Удобный случай представился незамедлительно. Воскресным вечером они с Кондратовым и его хорошим знакомым, Романовским, директором городского кинотеатра, направлялись в пивную. Пива Сашок не понимал и не любил. Он считал, что на вкус оно неприятно горчит и вообще отдает хозяйственным мылом. Зато он обожал воблу, ароматный газетный кулек с которой Романовский нежно прижимал к своей могучей груди. Итак, они продефилировали по парку мимо пруда, в котором до революции, по слухам, водились лебеди, а в ту пору – уже одни только лягушки, неумолчно оповещавшие о бессмысленном своем существовании. Трое мальцов, соорудив из чего попало плот, возились на самой середине. Вдруг один из них упал в воду. Плот тут же весь расползся, развалился на отдельные доски, ящики и такое прочее. Те двое, что еще оставались на нем, не растерялись и уцепились за автомобильную камеру. Но первый, очевидно, тонул. Он беспорядочно колотил руками по воде, рассыпая вокруг себя веера радужных брызг. Народ на аллее окаменел и наблюдал безмолвно.

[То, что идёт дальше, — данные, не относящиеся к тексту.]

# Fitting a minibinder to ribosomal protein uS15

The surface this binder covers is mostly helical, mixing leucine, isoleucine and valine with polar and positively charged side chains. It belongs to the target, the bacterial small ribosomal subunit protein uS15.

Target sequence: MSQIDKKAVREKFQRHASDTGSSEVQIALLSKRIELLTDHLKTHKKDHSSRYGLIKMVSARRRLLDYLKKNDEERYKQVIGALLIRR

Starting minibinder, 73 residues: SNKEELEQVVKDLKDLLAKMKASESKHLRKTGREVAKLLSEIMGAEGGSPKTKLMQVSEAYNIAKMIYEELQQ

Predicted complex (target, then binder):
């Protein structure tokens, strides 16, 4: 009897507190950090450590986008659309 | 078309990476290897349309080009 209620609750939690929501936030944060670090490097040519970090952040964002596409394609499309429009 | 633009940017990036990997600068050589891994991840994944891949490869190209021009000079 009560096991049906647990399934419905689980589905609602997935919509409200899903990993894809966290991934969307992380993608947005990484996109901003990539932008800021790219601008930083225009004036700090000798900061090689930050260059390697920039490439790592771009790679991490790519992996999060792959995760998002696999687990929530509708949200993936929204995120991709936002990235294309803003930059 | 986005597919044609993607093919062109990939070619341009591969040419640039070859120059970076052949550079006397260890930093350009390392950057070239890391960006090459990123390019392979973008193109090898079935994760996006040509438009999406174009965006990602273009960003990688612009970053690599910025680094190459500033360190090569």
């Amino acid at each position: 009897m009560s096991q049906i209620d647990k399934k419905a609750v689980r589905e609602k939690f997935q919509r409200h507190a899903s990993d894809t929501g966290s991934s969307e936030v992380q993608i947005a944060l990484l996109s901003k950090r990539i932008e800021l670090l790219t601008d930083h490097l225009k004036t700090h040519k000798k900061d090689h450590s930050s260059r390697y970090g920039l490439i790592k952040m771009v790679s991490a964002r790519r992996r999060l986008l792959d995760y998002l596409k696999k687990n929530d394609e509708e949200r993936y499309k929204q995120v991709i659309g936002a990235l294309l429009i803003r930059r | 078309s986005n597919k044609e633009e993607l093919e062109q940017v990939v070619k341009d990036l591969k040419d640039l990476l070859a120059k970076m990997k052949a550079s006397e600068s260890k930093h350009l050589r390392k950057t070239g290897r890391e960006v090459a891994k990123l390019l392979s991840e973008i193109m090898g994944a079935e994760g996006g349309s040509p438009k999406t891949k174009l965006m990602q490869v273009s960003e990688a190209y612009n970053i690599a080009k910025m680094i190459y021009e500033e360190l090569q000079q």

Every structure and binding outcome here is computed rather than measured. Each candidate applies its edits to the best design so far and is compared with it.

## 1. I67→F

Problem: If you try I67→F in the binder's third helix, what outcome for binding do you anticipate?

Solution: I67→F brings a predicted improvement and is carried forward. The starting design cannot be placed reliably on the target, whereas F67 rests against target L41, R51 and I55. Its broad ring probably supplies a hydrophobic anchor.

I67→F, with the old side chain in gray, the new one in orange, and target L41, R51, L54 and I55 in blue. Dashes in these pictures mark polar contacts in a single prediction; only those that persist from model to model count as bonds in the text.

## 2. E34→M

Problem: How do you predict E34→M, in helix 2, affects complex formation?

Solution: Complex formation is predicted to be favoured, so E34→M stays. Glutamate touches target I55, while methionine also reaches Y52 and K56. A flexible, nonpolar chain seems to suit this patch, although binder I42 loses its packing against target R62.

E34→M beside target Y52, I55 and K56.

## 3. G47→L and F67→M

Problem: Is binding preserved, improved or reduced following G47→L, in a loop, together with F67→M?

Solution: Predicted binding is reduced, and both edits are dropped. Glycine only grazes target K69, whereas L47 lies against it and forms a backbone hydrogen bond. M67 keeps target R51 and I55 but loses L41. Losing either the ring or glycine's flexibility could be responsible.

– Если б не нога, – тихо произнес директор кинотеатра.
«Вот же оно! – пронеслось в голове у Сашка. – Сейчас… только вот плаваю я неважно… Надо раздеваться! – и он начал расстегивать пуговичку на воротничке рубашки. Пуговичка упорно не поддавалась. – Или сначала вокруг обежать? Вроде с той стороны ближе?»
Тут от толпы отделился один тип, известный хулиган и вообще – блатной. Сбросив лакированные штиблеты, он как был, в пиджаке, вошел в воду. У берега оказалось мелко и вязко. Наконец, выбравшись из топкого ила, он поплыл. Тогда люди закричали. Каждый искренне старался как-то помочь, посоветовать, куда и как надо было плыть и что потом делать. Но тот, не слушая, ухватил за шкирку барахтавшегося шкета, выволок его на противоположный берег, отвесил хорошую затрещину и тем же манером поплыл назад. Вылез, зло рыча, по-прежнему не обращая внимания на столпившихся людей, отер травой свои шикарные штиблеты, надел их и, проложив мокрым плечом дорогу, пошел прочь. Вода текла с него ручьями.

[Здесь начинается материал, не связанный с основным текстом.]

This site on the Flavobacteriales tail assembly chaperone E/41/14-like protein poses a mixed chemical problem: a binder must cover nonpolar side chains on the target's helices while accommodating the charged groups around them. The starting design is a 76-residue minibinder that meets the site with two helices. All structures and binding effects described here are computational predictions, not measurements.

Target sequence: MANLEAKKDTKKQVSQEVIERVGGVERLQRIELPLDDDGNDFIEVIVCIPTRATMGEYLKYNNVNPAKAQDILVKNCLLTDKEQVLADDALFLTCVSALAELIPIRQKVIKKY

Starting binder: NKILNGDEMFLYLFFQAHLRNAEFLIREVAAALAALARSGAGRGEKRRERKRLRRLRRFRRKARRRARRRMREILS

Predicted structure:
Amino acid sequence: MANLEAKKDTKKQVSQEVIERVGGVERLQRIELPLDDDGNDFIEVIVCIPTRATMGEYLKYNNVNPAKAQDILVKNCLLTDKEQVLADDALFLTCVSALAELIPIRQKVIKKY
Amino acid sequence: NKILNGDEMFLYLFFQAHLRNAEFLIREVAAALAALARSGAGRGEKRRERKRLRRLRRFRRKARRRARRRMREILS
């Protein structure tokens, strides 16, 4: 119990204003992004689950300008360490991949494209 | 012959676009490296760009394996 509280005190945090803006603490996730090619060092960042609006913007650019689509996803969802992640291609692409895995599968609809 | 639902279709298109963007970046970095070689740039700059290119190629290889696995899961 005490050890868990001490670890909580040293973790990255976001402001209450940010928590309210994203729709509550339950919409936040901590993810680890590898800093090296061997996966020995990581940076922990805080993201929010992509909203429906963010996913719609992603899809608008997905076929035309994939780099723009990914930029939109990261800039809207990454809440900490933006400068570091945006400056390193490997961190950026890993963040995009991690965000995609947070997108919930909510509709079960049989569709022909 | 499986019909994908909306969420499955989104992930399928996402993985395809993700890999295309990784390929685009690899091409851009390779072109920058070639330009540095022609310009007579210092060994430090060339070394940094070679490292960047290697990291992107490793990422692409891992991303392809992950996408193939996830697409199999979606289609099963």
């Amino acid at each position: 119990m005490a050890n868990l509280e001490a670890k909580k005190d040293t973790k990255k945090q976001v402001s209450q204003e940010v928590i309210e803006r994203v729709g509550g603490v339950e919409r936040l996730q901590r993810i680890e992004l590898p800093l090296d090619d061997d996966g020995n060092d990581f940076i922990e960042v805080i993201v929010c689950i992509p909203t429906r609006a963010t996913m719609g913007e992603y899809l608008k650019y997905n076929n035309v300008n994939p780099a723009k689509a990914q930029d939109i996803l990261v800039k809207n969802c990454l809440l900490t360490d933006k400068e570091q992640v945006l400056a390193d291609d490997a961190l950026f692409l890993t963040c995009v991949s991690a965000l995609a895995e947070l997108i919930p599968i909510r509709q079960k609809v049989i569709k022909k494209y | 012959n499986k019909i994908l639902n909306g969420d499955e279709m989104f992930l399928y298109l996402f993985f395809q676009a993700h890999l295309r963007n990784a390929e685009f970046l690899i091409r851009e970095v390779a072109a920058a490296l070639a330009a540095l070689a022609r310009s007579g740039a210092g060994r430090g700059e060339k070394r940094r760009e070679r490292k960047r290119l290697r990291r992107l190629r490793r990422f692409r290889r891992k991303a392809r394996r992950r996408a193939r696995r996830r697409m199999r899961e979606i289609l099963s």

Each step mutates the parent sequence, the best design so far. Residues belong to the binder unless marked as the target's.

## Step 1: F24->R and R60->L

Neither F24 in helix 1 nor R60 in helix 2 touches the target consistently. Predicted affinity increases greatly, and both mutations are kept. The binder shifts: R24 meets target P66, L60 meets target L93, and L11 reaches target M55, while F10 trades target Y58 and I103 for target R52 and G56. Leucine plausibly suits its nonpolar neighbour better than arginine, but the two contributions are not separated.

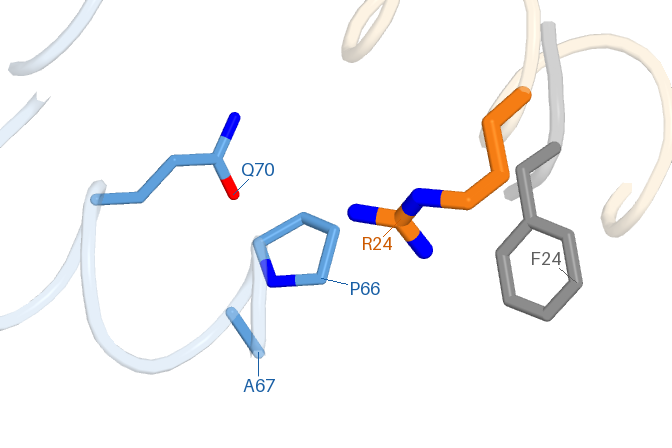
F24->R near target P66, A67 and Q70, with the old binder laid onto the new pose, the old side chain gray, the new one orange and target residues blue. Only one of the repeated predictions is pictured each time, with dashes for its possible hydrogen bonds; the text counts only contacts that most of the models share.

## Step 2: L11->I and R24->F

– Пинжак-то хоть отожми! – крикнул один доброхот.
– Нельзя сейчас отжимать. Хорошая вещь, а ежели теперь отжать, весь вид потеряет, – авторитетно высказался другой. – Эй, друг, ты пока костюмчик-то не сымай, пущай, прям на тебе сохнет, а тогда уж и сымешь! – крикнул он вслед удалявшемуся хулигану. Сашку стало обидно до слез. Он опять сдрейфил, прямо как тогда с девками, начал раздумывать, колебаться вместо того чтобы действовать.
– Он герой! – мрачно подытожил он вслух, когда все трое, с гранеными кружками в руках, расположилась за пивным ларьком у одной из неструганых досок, заменявших там столики.